A cilantro Cyclospora outbreak has sickened 218 people in Texas and Wisconsin this summer. Normally, Cyclospora infections are associated with travel to developing countries. But for the last three summers, the parasite has travelled here.
In 2013, 631 people in 25 states were sickened in multiple, overlapping Cyclospora outbreaks from June through December. Health investigators determined that the outbreaks had multiple food sources and that most of the illnesses were linked to tainted produce imported from Mexico.
About 80 percent of the cases were from three states: Iowa, Nebraska and Texas. The 227 cases in Iowa and Nebraska were linked to a commercial bagged salad mix produced by Taylor Farms of Mexico and served at Olive Graden and Red Lobster restaurants. Several lawsuits were filed.

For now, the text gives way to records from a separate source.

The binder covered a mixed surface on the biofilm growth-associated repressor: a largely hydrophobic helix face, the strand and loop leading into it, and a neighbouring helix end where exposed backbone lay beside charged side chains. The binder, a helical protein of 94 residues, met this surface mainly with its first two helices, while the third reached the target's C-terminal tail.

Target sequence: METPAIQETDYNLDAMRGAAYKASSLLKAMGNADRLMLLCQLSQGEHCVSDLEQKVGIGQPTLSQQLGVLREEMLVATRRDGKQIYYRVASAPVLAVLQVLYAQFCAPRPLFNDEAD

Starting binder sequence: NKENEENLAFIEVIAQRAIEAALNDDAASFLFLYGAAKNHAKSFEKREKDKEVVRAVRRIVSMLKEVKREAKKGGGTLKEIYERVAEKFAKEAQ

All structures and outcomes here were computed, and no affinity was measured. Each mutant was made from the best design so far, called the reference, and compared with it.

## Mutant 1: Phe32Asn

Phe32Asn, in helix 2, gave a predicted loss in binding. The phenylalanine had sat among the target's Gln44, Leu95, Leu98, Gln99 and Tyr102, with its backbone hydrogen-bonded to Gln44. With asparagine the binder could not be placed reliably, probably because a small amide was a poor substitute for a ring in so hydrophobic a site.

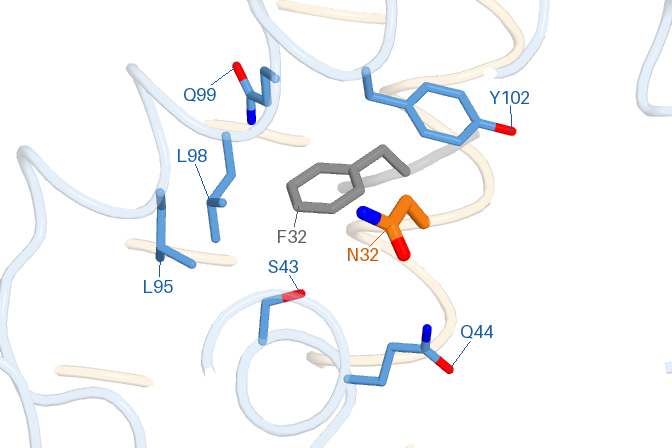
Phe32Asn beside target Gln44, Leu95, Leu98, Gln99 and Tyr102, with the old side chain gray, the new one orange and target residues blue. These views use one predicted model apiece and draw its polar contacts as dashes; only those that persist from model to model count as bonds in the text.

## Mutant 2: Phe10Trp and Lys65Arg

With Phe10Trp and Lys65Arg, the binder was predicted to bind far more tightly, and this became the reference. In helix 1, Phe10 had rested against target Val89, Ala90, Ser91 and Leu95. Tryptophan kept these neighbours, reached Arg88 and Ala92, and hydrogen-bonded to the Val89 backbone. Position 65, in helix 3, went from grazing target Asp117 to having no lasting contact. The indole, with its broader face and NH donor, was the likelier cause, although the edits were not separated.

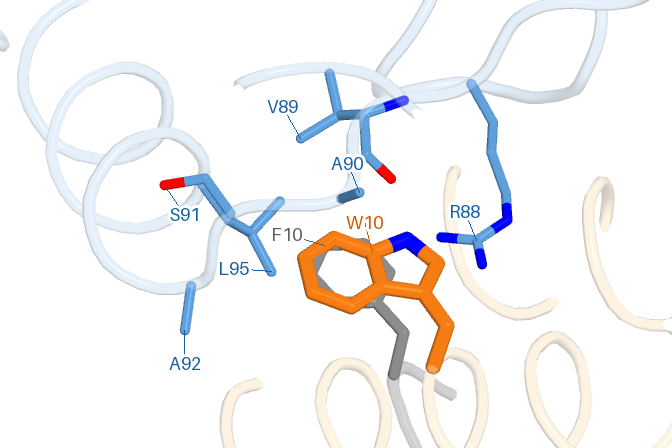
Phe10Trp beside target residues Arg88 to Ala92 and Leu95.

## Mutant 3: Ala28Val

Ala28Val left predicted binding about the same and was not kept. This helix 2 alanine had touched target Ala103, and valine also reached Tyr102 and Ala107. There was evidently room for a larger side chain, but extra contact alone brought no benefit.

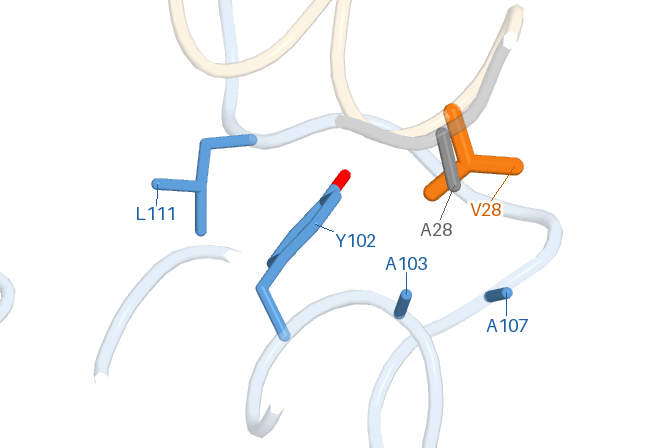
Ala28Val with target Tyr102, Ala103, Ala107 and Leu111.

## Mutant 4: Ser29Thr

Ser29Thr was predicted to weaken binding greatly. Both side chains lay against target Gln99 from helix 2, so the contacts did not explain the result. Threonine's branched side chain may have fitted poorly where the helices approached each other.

Attorney Ryan Osterholm represented an Iowa woman who contracted a Cyclospora infection after eating at an Olive Garden. She was sick for several weeks and made three trips to the emergency room, according to the complaint.
Cyclospora causes an infection called cyclosporiasis which causes profuse, often explosive, diarrhea that can last up to two months. Other cyclosporiasis symptoms, which can also last more than 60 days, include abdominal cramps, bloating, gas, nausea, fatigue, loss of appetite, weight loss, vomiting, body aches, low-grade fever, and other flu-like symptoms.
The 270 Texas cases in 2013 were linked to contaminated cilantro imported from the Puebla region of Mexico. The cause of the remaining 126 illnesses was never identified.
In 2014, 126 people in Texas were sickened by cilantro sold at grocery stores and served at restaurants. Health officials never disclosed the name of the establishments linked to the outbreak because there was was no product left to test by the time illnesses were discovered. But they did trace back the contaminated cilantro to farms in Mexico’s Puebla region.
So far this summer, 210 cases have been reported in Texas, many of them in Travis County which includes the Austin metropolitan area. The Austin, Dallas and San Antonio metro areas have also been hard hit.
In Wisconsin, eight cases have been linked to the tainted cilantro. All of those who became ill ate at the same restaurant the name of which has not been disclosed by health officials.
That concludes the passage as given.